Winners review – likeable love letter to Iranian cinema is too reverent for its own good
Scottish-Iranian director Hassan Nazer's metatextual ode to the movies is undeniably charming, but puts its heroes on a pedestal
Metatextuality is central to Winners, which opens with a dedication to Abbas Kiarostami, Asghar Farhadi, Majid Majidi and Jafar Panahi, four titans of Iranian cinema. Of course, metatextuality was key to the country’s cinema when it emerged as a powerhouse on the international festival circuit in the 1990s, the engine behind films such as Close-Up (Kiarostami, 1990), Salaam Cinema (Mohsen Makhmalbaf, 1995) and Taxi (Panahi, 2015, directly referenced here). Adding another layer to this, the central plot behind Winners revolves around the return of the Best International Feature Oscar statuette that Asghar Farhadi won in 2017 for The Salesman, a ceremony he boycotted in light of Trump’s ban on Iranians in the US.

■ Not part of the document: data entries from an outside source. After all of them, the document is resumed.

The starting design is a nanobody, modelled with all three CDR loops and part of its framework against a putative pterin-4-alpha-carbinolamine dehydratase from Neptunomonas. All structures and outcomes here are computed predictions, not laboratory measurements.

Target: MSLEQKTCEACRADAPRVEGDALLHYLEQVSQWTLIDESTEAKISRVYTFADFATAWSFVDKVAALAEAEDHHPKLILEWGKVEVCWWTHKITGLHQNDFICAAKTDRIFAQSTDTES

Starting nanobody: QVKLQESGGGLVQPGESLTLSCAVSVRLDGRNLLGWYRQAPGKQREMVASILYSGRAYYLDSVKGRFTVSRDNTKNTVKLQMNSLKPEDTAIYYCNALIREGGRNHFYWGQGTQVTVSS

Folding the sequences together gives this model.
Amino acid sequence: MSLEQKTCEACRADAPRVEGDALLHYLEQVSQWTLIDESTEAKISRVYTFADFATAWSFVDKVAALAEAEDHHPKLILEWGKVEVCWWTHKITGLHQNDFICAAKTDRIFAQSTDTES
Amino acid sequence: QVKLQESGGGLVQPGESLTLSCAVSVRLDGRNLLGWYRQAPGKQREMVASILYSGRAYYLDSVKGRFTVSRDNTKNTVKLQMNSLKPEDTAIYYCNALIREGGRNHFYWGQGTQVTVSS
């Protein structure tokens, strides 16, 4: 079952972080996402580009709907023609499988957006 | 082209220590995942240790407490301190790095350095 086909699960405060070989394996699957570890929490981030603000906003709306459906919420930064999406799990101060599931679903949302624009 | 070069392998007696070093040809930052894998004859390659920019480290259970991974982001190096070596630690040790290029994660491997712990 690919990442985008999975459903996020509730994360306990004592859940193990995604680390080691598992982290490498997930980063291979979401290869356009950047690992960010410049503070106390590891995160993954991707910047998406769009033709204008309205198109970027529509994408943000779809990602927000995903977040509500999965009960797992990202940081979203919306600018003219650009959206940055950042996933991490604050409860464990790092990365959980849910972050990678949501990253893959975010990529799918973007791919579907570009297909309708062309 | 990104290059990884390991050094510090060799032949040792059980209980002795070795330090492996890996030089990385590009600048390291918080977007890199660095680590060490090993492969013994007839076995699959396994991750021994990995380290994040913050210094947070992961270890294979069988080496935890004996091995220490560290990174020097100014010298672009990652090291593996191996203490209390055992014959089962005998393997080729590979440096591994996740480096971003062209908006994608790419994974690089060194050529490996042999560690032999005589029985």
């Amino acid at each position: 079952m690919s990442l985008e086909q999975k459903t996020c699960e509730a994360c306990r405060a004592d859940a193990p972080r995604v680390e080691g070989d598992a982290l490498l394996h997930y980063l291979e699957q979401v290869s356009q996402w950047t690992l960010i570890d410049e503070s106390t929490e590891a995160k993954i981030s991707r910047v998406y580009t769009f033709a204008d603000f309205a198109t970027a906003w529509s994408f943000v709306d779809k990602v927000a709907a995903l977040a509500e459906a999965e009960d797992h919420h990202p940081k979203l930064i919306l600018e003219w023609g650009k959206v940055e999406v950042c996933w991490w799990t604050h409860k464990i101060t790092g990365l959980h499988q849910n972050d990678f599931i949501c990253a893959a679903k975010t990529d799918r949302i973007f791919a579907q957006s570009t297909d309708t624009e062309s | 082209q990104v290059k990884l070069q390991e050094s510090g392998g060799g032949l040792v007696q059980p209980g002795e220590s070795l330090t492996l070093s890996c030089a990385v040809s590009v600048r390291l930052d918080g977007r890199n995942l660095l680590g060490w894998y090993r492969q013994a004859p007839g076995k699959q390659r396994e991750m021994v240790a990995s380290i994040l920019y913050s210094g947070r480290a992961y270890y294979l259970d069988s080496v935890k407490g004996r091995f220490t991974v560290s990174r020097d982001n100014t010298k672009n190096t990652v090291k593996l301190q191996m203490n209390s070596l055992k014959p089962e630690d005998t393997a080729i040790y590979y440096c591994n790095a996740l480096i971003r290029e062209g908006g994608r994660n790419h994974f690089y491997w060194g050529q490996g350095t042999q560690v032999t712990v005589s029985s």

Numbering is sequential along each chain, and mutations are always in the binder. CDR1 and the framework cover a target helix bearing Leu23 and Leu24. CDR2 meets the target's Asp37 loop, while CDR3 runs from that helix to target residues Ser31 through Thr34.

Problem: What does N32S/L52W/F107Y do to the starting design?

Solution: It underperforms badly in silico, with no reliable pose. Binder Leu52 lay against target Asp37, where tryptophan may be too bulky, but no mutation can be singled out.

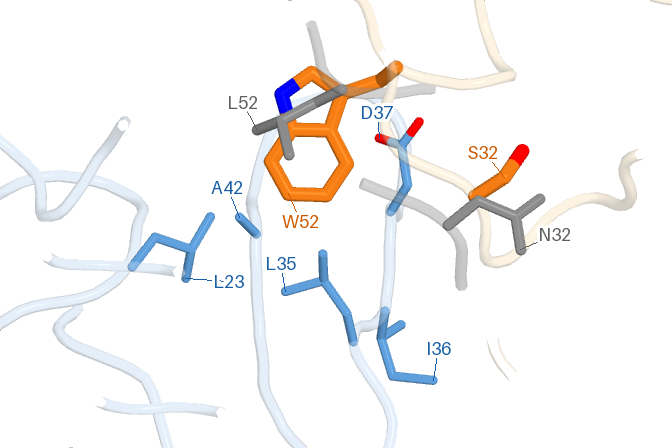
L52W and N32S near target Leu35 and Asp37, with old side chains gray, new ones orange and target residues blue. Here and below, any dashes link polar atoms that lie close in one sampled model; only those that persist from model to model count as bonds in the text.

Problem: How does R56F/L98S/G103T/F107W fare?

On its journey home, the statuette goes missing, found in the street by Yahya (Parsa Maghami), a cinema-obsessed boy who lives in poverty in the countryside, an Afghan refugee. This acts as the trigger for a heartwarming and genial story, yet another semi-autobiographical love letter to the movies in a year full of them. Scottish-Iranian writer-director Hassan Nazer (who himself left Iran as a refugee over twenty years ago) does have a little bit more to say about cinema’s capacity for freedom – perhaps unsurprising given the strict censorship laws that stifle his home country.
As a whole, Winners is certainly charming and likeable. The film holds on to long panning landscape shots reminiscent of Kiarostami’s road movies, with Nazer’s light touch behind the camera never imposing itself. Star Paghami is another in a long line of effortlessly watchable child performers to have come from the country. Veteran actor Reza Naji is also fantastic, playing a hermit-like version of himself seeking privacy and anonymity long after winning the Silver Bear in Berlin for his role in Majidi’s The Song of Sparrows. Perhaps it may help to have some pre-existing knowledge of the basic contours of recent Iranian film history to get the most out of the many references: I got a great pleasure out of a body double of Panahi, shot exclusively from behind the head, as he drives around in his taxi.

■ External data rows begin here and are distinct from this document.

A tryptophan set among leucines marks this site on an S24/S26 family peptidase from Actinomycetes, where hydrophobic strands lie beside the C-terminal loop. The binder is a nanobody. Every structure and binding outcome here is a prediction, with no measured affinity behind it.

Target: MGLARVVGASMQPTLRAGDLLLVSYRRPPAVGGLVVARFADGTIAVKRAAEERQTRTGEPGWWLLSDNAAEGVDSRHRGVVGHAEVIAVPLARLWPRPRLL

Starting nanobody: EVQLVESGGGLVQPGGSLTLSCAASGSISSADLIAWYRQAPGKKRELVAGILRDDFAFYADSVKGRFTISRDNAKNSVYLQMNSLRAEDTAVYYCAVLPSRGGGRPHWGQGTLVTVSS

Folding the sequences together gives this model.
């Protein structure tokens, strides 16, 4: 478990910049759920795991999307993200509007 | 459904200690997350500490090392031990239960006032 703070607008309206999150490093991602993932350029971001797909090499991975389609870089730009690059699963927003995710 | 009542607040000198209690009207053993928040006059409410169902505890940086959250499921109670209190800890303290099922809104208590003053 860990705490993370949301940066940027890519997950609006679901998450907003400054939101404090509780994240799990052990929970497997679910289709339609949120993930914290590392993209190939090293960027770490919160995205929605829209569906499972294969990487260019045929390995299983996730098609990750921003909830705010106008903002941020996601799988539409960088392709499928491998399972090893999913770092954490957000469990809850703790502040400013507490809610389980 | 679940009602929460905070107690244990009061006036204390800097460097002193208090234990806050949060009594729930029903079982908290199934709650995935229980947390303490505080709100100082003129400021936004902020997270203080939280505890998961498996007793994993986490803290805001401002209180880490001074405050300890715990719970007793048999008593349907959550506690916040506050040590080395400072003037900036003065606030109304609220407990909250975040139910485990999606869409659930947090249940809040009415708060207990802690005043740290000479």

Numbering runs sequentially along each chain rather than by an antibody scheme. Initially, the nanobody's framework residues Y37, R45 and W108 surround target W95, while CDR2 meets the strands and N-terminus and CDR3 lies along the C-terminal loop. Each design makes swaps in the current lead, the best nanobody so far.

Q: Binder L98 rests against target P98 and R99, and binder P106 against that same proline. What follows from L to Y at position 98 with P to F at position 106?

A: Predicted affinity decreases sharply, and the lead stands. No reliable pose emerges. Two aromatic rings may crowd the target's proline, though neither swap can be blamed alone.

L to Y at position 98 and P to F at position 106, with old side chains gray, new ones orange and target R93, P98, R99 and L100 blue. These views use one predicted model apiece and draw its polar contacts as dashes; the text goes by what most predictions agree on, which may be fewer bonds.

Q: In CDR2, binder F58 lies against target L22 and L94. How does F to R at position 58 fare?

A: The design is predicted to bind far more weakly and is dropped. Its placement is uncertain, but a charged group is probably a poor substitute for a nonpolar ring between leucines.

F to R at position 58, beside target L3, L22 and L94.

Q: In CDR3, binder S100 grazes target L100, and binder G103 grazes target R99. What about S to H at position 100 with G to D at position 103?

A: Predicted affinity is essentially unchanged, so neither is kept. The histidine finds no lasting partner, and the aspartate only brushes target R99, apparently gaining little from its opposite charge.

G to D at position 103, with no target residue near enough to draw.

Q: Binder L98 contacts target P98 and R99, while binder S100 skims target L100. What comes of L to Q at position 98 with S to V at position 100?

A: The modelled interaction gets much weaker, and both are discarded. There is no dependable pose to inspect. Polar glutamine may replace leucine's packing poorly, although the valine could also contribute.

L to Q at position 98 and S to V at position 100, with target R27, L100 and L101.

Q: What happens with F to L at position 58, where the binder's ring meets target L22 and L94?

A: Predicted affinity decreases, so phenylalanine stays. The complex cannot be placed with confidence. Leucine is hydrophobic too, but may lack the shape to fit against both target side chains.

But at what point does this metatextuality collapse in on itself and become mere reverence? Nazer clearly considers himself in great debt to the masters, but Winners eventually struggles to do more than simply revere these men. Farhadi is currently accused of plagiarism for his most recent film A Hero, and last year Kiarostami was also accused of stealing the entirety of 2000's Ten from actress/director Mania Akbari. Winners’ festival premiere was not long after these accusations, probably too tight a timeline to have an impact on filming, but it raises the spectre of having too much reverence for your heroes.
Jafar Panahi’s No Bears, released in UK cinemas last year was also profoundly metatextual and self-referential. Panahi used that metatextuality to critique and consider the many facets of Iranian culture and his own filmmaking methods and ethics; the work of a master for whom cinema is his very lifeblood. There’s no doubting the passion Nazer has as a filmmaker (prior to this, he’s used his career as a restauranteur to self-fund a number of films in the UK), but here the referentiality turns into reverentiality, showing an unwillingness to step forward and impose his own stamp on Iranian and British cinema (this is a UK-supported production, after all). Ultimately, each element of Winners is individually attractive and well-made but that slavishness leaves it without a final oomph.
Winners is released in UK cinemas on 17 March.